Bruno Resende, por sua vez, concentra mais força na região sul do Espírito Santo. A primeira-dama de Cachoeiro de Itapemirim, Norma Ayub (PP), tem contribuído com a sua campanha. Parece superado um princípio de atrito durante as articulações pré-eleitorais, quando o deputado cogitou se filiar a uma sigla de fora do campo governista.

Além desses, a vice-prefeita de São Mateus (norte), Professora Raquel, também está na chapa federal do União, junto a outros nomes.

Para deputado estadual, com a saída de Santos e Resende, o União Brasil terá como candidatos à reeleição Denninho Silva e José Esmeraldo (que se elegeu pelo PDT em 2022). Uma aposta do partido para Ales este ano é o ex-vereador de Cachoeiro Léo Camargo, segundo colocado nas eleições para prefeito cachoeirense em 2024. Também estão na chapa as vereadoras Isamara da Farmácia, de São Mateus (norte) e Patricia Crizanto, de Vila Velha, além de Wanderley Moraes, ex-vereador de Guaçuí (Caparaó)

Do Progressistas, vão tentar reeleição na Ales Adilson Espíndula (eleito pelo PDT em 2022) e Raquel Lessa. Quatro ex-prefeitos também estão chapa: Peter Costa, de Mimoso do Sul (sul do Estado), que renunciou ao segundo mandato este ano para concorrer; Audifax, da Serra; Dr. Sidiclei, de Pancas (noroeste); e Daniel Santana (o Daniel da Açaí), de São Mateus – esse último enfrentou problemas judiciais nos últimos anos e tem candidatura questionada pelo Ministério Público Eleitoral (MPE).

A chapa do PP conta ainda com a presença de quatro vereadores: Dr.

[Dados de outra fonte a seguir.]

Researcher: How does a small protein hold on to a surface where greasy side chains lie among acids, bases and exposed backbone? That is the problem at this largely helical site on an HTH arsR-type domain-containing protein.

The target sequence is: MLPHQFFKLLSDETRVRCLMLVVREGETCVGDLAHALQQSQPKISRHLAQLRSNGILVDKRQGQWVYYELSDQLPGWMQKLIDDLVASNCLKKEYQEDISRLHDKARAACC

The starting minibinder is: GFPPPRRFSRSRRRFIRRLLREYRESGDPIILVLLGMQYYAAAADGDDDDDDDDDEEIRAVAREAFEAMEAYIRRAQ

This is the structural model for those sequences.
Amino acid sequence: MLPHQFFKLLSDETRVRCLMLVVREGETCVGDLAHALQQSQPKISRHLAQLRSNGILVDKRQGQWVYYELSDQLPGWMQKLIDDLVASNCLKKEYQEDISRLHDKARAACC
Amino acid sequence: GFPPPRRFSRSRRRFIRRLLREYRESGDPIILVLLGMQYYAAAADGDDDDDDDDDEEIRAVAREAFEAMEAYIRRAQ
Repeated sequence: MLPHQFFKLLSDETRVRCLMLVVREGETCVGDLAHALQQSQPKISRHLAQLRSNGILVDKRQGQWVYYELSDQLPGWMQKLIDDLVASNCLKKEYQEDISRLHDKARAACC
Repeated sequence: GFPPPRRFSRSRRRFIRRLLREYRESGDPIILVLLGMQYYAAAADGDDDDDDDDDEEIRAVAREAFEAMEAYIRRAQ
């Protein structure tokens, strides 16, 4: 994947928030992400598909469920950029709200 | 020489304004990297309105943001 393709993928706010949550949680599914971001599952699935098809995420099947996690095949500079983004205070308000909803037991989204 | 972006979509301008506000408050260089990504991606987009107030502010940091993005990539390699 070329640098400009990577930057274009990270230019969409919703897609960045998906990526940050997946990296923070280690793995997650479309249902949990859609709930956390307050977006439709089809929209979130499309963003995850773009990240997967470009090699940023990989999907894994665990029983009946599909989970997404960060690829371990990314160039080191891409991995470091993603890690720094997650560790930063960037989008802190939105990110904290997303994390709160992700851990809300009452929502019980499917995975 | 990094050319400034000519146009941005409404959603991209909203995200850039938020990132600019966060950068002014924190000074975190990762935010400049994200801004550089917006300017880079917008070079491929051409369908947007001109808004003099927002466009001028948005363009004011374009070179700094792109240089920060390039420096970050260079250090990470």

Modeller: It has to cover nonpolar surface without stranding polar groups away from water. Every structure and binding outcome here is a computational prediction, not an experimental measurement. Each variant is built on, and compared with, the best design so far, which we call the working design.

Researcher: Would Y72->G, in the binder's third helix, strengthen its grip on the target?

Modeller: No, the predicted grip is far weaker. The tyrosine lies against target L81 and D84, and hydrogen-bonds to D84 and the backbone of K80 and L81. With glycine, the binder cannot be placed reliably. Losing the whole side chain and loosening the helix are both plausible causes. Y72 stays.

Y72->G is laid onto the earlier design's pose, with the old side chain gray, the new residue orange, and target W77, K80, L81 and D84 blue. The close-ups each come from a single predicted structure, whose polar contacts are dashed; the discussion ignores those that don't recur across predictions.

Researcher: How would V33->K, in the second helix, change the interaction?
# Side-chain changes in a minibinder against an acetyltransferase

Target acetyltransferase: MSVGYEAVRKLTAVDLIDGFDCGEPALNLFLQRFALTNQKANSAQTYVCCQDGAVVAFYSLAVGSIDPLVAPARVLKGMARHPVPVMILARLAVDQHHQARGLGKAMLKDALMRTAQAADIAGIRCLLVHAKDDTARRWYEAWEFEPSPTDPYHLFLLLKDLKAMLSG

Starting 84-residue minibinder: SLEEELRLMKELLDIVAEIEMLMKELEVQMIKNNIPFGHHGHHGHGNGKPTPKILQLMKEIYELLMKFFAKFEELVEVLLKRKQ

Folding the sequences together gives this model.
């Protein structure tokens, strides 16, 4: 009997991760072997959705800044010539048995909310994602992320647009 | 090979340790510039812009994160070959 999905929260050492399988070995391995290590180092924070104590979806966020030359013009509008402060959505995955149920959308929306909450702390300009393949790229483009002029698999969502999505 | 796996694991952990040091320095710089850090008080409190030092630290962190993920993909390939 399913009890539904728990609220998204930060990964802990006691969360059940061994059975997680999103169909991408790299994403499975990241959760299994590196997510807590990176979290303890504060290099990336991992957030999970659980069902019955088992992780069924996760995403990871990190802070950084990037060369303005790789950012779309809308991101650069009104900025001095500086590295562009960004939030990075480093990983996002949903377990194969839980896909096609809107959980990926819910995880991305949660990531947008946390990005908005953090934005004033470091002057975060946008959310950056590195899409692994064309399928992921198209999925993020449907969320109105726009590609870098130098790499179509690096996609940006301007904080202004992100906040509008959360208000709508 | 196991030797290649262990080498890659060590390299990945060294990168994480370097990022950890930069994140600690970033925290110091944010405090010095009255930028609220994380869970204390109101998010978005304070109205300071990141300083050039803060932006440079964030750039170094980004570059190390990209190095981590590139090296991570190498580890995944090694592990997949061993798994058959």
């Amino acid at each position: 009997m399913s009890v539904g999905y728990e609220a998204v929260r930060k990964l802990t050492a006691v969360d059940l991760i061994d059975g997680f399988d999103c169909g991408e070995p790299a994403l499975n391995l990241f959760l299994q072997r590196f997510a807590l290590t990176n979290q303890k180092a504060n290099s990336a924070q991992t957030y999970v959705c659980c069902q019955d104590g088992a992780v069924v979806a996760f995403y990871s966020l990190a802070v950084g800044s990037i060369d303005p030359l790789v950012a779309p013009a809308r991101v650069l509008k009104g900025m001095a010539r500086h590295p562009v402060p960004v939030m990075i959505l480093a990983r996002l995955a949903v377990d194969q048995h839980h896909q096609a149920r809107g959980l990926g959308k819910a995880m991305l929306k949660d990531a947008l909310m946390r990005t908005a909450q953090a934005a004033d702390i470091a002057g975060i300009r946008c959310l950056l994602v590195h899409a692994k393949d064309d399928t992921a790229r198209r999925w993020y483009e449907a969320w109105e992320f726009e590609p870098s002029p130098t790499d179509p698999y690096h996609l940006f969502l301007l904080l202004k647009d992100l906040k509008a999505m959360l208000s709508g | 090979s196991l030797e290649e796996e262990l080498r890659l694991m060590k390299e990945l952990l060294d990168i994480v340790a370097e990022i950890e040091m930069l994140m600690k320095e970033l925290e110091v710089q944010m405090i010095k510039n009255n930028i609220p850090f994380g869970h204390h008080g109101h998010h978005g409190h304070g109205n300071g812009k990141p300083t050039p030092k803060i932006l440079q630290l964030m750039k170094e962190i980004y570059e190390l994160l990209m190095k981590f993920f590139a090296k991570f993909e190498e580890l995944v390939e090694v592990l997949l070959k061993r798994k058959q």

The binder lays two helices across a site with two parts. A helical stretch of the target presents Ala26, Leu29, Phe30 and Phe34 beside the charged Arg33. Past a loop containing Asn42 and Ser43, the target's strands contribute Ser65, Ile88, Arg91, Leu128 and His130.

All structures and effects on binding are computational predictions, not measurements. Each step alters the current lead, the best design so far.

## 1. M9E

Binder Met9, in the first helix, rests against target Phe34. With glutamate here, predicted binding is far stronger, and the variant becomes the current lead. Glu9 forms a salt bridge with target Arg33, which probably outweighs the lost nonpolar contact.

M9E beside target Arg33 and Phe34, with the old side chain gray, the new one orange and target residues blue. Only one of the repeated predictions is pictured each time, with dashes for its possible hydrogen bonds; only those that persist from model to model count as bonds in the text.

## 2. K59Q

Hércules, de Vila Velha, ex-deputado estadual; Ademir Pereira, de Viana; Dr. Fernando Santorio, de Cariacica; e Raphaela Moraes, da Serra. Outro que vai tentar a sorte é o ex-vereador Anderson Salvador, de Nova Venécia (noroeste).

Ideologia

Os dois partidos da União Progressista são identificados como integrantes do “Centrão” no Congresso Nacional, ou seja, siglas mais afinadas ideologicamente à direita, mas que costumam fazer acordos na base do fisiologismo. 

Atualmente, o senador Ciro Nogueira (PI), presidente nacional do PP, tem sido investigado por envolvimento com o banqueiro Daniel Vorcaro, do Banco Master. Já o presidente nacional do União Brasil, o advogado Antônio Rueda, apareceu no ano passado nas investigações da Operação Carbono Oculto, da Polícia Federal, sobre a infiltração da facção PCC (Primeiro Comando da Capital) nos setores financeiros e de combustíveis.

Este ano, a União Progressista decidiu adotar a neutralidade da disputa pela Presidência da Republica. Os deputados federais capixabas da UPB tem maior proximidade com o bolsonarismo, sobretudo Messias Donato.